10月21日、今年最後の一茶記念館講座を開催しました。今回は、中央大学文学部教授の山崎圭先生に「中野代官の幕府領支配と柏原中村家」と題してお話いただきました。一茶のすんでいたここ柏原村は幕府領で、現在の中野市にあった中野陣屋の支配を受けていました。
幕府領の代官は2~3年程度で交代するうえ、5万石あまりの管轄領域に対して、わずか数名の役人がいるだけでした。これは、隣の10万石を領した松代藩の家臣が2000人もいた事を考えると、驚異的なことです。
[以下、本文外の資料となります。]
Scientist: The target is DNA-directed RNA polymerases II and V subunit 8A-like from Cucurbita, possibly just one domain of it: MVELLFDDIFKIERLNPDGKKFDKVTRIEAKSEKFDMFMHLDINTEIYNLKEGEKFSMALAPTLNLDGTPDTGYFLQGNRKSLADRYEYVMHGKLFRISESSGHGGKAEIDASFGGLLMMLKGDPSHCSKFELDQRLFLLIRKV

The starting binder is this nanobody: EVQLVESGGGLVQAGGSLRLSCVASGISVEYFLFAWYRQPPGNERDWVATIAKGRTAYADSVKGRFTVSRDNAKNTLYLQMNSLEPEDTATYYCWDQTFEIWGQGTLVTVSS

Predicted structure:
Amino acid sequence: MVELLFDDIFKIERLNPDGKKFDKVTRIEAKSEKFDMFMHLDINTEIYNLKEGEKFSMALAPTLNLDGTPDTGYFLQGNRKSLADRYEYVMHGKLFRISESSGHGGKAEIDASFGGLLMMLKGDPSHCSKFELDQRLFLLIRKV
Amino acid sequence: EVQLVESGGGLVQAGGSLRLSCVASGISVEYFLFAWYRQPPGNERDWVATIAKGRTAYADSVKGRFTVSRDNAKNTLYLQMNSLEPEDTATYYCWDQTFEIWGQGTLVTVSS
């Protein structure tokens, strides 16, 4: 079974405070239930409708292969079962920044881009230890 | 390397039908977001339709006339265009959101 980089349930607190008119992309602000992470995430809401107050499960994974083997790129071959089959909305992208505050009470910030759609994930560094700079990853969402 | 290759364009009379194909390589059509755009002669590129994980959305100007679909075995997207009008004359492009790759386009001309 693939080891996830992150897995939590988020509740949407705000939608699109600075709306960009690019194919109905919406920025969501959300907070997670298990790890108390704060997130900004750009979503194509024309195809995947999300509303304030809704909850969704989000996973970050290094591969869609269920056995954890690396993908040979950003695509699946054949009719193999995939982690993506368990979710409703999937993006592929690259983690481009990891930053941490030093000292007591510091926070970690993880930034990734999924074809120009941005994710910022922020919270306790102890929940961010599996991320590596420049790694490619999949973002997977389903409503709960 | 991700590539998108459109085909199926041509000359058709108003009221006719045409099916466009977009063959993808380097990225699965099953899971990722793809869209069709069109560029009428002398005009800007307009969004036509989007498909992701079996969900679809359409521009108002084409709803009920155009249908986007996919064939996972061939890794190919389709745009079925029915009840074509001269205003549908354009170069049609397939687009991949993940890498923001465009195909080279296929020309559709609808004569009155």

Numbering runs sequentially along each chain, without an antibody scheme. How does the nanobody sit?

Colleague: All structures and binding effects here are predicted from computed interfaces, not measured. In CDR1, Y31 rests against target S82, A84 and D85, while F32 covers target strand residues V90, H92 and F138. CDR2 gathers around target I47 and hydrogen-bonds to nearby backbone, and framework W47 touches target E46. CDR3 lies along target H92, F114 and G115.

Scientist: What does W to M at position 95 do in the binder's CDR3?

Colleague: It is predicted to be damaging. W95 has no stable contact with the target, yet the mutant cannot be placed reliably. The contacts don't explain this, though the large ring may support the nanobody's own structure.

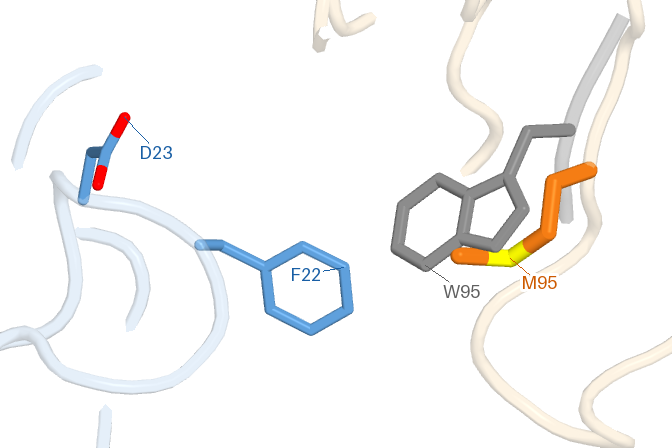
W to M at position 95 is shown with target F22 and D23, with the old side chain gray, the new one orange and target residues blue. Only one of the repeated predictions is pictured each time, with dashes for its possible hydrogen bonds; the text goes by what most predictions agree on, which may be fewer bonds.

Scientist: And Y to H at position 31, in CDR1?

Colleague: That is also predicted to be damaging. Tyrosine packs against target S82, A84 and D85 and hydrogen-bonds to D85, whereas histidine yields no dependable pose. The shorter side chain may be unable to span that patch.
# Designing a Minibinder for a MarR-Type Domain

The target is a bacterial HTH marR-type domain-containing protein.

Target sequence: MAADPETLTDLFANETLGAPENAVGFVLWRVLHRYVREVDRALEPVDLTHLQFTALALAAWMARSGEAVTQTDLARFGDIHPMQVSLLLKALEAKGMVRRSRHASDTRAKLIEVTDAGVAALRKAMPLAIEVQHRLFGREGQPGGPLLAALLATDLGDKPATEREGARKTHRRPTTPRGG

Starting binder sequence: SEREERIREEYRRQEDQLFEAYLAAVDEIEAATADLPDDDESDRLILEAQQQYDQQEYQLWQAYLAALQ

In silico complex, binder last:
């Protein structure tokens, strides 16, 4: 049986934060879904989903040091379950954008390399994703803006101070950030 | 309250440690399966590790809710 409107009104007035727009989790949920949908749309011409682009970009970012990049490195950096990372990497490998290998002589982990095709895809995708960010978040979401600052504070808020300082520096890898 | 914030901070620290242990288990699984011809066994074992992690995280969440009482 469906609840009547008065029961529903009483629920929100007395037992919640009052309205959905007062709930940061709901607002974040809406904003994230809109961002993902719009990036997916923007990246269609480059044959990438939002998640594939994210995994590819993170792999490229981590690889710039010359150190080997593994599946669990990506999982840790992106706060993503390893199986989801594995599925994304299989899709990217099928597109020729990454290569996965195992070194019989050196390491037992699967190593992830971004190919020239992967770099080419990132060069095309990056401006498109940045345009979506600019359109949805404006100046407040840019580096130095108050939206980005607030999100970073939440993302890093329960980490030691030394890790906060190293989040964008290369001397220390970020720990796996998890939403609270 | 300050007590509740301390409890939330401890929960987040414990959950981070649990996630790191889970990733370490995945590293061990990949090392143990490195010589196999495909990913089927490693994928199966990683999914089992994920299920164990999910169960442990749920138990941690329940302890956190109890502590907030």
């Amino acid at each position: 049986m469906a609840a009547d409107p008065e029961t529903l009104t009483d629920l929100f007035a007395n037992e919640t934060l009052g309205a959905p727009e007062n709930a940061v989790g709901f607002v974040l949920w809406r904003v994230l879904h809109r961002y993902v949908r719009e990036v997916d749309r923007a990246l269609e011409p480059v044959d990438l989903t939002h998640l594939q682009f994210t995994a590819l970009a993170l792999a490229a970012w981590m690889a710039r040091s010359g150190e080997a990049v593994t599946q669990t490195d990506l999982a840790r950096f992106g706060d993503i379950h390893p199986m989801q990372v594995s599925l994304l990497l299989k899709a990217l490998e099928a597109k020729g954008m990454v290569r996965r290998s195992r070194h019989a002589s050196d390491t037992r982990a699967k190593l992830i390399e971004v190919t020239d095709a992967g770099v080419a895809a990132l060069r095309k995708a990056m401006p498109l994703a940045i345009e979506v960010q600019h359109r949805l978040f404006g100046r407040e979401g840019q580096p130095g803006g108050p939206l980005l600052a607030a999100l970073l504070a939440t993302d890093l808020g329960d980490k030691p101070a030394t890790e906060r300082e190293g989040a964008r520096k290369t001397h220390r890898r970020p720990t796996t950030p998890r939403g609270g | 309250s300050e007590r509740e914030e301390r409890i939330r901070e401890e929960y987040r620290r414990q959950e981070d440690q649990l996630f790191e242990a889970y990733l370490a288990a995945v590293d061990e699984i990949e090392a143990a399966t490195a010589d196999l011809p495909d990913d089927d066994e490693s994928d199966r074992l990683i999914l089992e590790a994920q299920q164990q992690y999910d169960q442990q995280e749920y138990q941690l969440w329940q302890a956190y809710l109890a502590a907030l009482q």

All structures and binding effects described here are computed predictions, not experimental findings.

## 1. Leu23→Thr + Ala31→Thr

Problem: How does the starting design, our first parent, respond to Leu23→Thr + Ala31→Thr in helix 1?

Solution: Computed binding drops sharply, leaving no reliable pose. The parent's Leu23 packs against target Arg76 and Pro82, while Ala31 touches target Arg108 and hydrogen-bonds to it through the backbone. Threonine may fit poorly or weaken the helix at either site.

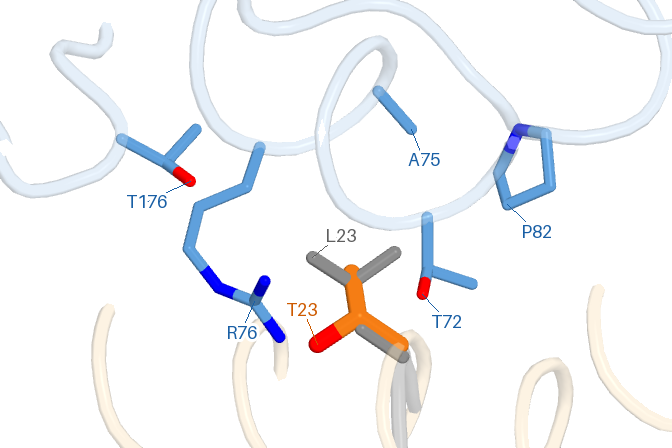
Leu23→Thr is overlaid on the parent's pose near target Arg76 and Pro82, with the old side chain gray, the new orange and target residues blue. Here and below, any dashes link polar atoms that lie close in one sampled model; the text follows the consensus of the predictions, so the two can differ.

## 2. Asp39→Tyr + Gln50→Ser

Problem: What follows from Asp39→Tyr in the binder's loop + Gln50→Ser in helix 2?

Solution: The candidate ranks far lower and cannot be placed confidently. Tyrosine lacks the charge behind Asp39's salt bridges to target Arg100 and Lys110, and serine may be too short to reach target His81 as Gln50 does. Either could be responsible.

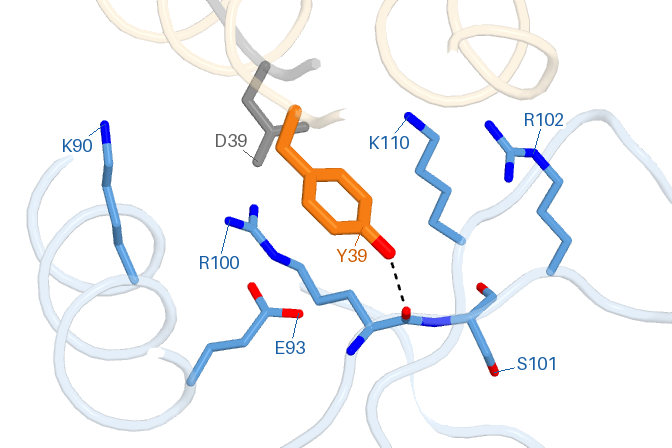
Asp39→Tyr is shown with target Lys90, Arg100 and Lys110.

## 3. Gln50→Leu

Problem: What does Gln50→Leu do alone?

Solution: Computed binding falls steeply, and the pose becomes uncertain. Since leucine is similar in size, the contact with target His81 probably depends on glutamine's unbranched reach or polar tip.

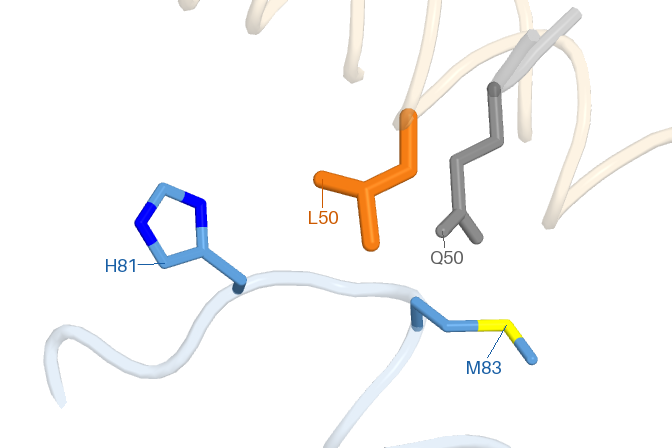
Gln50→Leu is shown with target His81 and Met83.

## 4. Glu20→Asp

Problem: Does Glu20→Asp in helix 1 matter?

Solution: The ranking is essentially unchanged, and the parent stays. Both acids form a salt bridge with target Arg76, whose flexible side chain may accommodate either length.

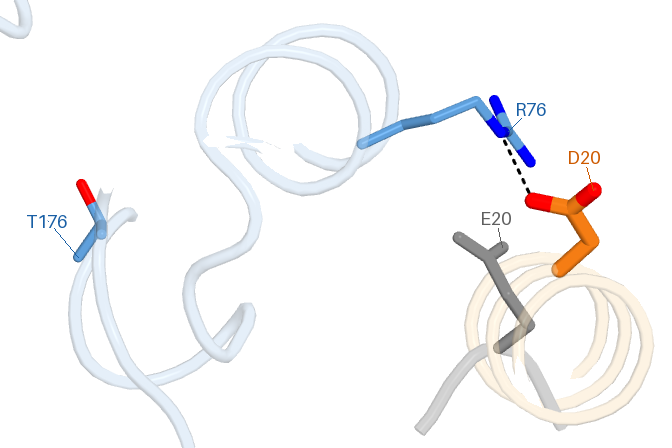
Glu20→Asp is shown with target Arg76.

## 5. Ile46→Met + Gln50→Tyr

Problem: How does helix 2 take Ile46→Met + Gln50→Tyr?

そのため、安定した支配を行うためには、地域の有力者層の協力が不可欠でした。中野代官は、「郡中取締役」という役職を設けて、有力な豪農などを任命し、村々の訴訟の仲裁役などさまざまな業務を担わせました。
柏原村においては、本陣・問屋を務める中村六左衛門が任命され、その有力分家である中村徳左衛門が、これを代行・補佐しました。
業務の性格上、裁定に納得しない村から非難を浴びたり、代官に対して村々の要求を代表して願い出たりと、支配者と被支配者の間で板ばさみになることが多く、苦労の多い役職であったようです。
歴史の教科書では、近世社会の様相はあくまで一般的な姿として描かれていますが、具体的な実情をつぶさに見ていくと、実際には、このように全国で多様な姿をとっていたと考えられます。山崎先生の講演でその一端に触れていただいたたことで、歴史の奥深さを感じる事ができました。